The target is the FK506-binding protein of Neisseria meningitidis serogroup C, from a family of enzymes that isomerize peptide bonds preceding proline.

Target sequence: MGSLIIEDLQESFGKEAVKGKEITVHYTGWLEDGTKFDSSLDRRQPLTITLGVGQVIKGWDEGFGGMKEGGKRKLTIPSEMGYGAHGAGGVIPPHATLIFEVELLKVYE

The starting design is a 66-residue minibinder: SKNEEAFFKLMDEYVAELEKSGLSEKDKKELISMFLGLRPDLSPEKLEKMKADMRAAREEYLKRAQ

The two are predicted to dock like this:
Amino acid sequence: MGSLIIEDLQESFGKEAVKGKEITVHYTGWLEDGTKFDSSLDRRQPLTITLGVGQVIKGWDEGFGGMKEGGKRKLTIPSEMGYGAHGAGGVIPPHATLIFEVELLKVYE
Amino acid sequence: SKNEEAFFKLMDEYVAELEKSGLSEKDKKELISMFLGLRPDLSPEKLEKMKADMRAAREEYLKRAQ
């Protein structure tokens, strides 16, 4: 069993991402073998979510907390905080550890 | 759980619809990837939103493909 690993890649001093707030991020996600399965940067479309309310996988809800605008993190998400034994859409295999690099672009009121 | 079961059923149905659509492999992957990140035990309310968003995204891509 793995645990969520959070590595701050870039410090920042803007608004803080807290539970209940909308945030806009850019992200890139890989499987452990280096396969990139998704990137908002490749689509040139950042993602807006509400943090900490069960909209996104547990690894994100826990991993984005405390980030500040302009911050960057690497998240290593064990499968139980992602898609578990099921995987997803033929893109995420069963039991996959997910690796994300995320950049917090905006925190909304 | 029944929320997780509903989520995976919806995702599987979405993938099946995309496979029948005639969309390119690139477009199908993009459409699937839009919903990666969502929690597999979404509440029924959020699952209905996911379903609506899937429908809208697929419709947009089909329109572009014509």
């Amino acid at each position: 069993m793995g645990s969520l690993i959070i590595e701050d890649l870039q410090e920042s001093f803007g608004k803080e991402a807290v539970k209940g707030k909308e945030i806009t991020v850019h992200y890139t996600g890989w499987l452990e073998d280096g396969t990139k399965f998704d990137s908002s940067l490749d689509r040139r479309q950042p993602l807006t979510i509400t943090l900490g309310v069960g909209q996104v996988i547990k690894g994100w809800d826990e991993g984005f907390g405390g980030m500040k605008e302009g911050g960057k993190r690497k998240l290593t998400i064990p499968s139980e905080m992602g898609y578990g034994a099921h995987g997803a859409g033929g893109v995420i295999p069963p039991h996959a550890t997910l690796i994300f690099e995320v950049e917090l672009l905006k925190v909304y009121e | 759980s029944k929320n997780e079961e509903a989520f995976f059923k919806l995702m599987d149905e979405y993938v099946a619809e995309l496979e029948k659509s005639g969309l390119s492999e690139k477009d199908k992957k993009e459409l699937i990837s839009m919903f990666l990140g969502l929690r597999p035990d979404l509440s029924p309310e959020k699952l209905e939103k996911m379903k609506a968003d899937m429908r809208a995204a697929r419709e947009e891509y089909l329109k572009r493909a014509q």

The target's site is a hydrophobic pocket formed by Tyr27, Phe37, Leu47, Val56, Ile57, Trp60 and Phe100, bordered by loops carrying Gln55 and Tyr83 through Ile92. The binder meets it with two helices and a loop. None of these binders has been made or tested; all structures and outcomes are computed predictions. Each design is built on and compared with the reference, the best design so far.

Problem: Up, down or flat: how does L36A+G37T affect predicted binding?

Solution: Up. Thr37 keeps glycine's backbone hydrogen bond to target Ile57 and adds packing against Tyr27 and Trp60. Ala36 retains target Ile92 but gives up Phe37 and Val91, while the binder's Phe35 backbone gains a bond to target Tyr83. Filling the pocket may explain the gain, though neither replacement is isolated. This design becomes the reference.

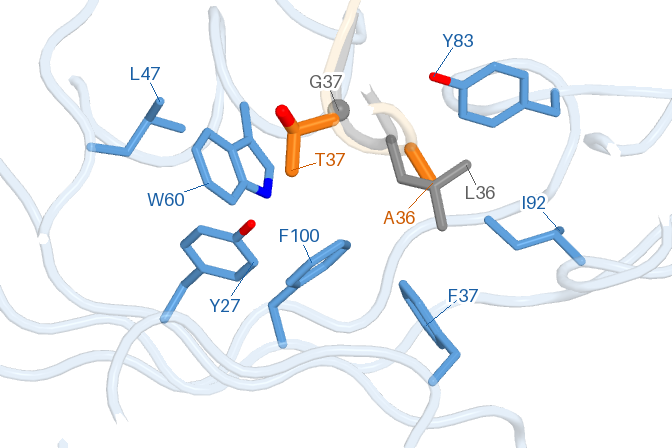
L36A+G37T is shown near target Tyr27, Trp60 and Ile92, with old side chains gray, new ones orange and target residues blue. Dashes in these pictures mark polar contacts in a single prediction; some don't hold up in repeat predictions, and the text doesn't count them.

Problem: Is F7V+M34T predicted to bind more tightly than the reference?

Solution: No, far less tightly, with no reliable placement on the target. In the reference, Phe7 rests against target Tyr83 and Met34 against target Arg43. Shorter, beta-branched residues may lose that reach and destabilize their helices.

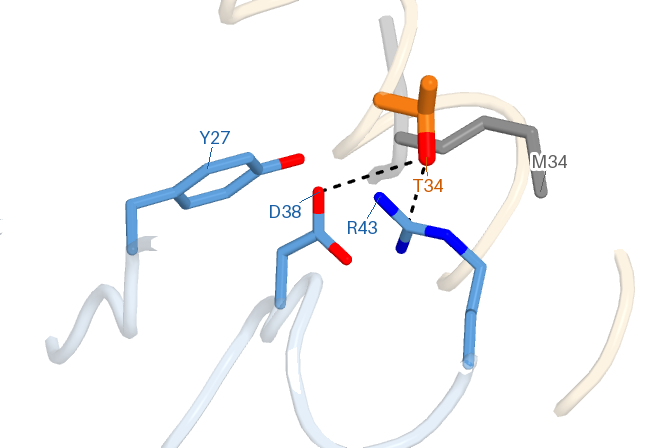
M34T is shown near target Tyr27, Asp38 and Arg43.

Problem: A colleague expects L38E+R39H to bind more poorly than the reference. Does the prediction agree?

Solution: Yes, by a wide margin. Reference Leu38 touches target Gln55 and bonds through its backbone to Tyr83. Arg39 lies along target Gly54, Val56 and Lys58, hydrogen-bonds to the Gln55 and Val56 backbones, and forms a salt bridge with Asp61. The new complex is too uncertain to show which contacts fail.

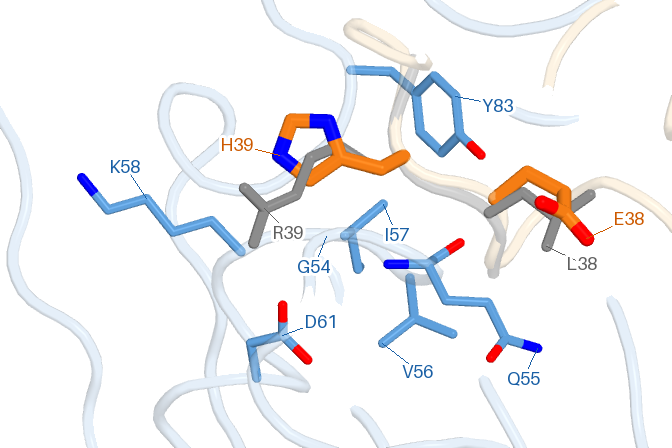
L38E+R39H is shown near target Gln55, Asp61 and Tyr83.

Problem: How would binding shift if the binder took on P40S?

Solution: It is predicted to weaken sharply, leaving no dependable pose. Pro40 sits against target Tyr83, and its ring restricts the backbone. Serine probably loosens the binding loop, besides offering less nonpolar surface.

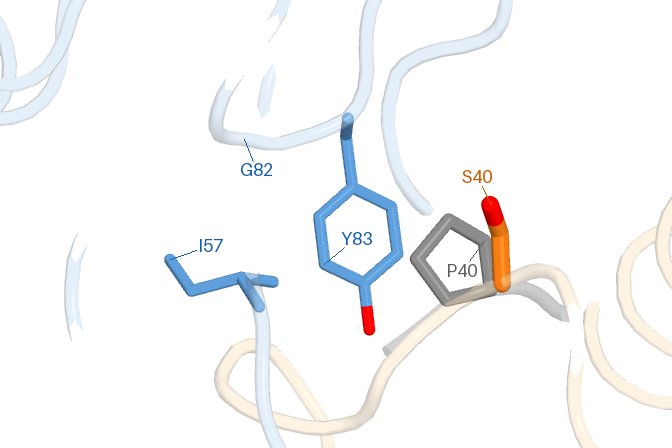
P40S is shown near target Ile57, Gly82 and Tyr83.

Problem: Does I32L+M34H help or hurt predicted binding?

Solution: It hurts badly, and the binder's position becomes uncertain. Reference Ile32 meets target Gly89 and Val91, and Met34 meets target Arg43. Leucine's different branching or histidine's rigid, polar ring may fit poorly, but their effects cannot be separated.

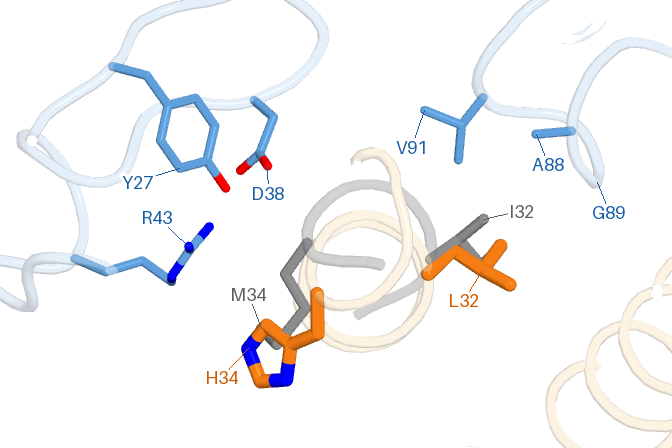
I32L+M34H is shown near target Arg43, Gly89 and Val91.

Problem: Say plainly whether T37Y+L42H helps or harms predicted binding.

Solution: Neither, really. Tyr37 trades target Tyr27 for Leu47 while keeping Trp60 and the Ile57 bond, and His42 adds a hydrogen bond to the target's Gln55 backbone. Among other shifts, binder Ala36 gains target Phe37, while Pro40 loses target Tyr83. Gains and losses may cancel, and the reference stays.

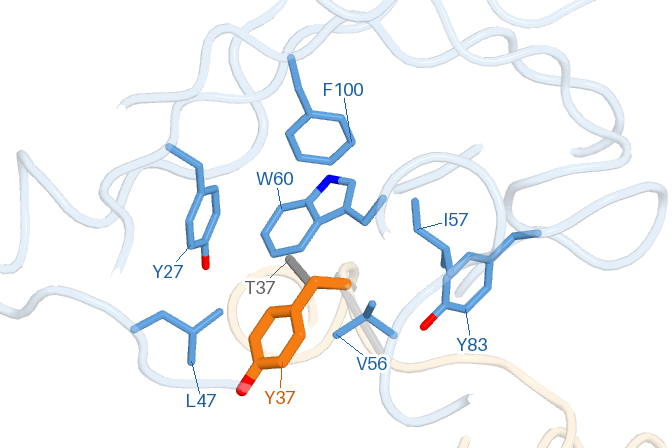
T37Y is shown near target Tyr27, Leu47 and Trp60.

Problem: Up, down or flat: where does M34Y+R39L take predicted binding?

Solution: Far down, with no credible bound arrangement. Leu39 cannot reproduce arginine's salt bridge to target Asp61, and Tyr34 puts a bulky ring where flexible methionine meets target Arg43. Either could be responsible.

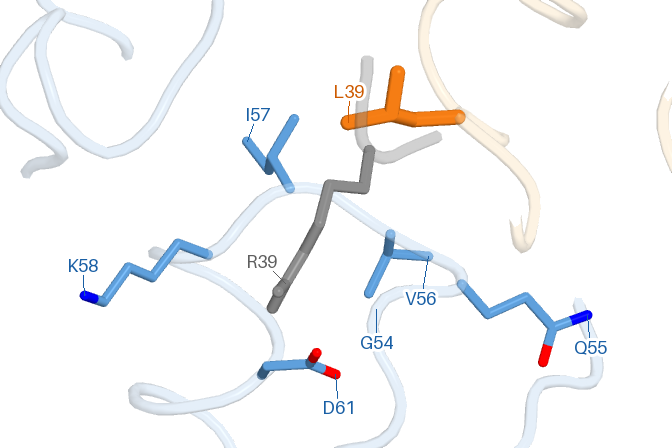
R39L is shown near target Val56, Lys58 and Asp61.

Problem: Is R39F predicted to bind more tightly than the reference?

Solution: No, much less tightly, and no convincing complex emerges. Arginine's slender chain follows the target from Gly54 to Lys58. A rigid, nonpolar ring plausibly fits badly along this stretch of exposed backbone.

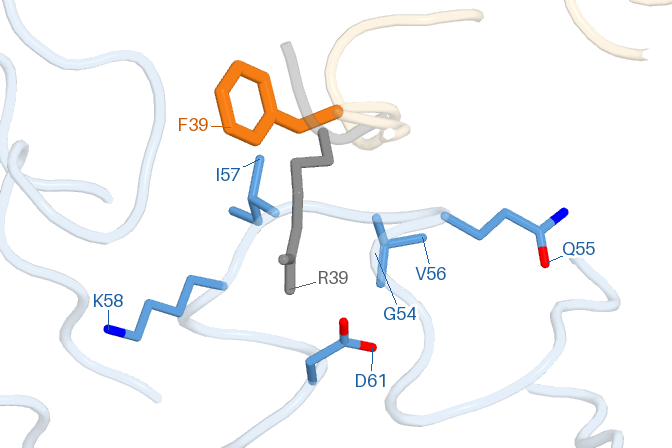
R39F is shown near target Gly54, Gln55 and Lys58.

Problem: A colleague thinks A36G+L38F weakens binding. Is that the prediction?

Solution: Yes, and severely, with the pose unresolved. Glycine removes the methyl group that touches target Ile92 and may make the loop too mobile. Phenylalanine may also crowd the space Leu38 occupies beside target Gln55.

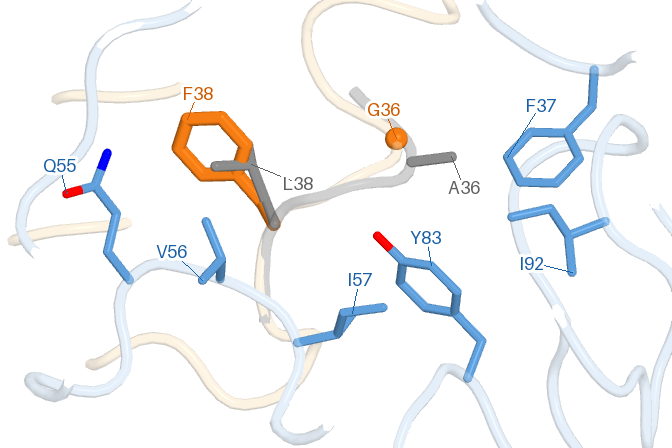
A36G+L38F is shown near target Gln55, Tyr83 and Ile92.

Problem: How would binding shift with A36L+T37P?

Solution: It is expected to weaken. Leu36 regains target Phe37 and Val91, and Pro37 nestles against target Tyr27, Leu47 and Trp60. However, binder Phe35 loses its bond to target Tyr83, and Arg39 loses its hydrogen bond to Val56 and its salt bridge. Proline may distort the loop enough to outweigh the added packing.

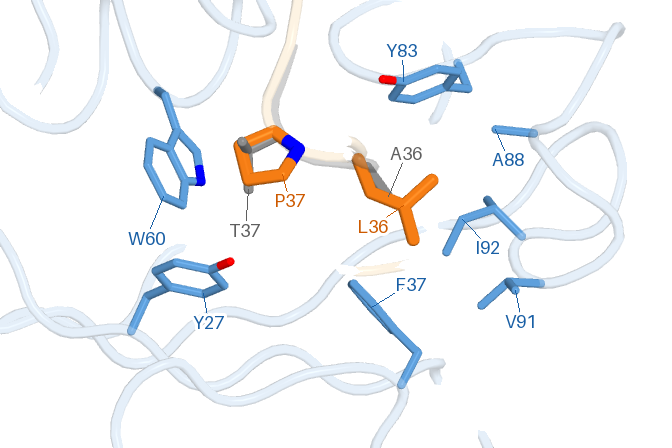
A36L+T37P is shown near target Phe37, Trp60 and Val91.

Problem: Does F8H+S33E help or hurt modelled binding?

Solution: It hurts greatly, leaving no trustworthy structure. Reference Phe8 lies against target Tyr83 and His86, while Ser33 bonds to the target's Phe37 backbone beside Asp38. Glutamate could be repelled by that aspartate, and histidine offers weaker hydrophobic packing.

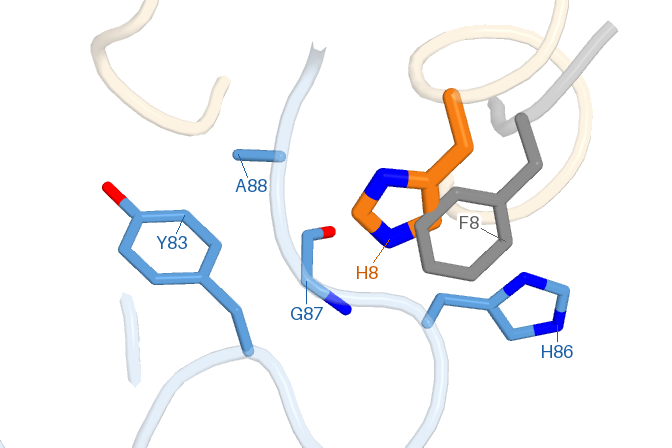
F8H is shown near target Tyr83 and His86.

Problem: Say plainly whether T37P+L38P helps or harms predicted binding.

- [What is being asked] Retype the lines beginning at the one containing "F8H is shown near target Tyr83 and His86." and ending at the final line of the material, both included.

- [Result of this exercise]
F8H is shown near target Tyr83 and His86.

Problem: Say plainly whether T37P+L38P helps or harms predicted binding.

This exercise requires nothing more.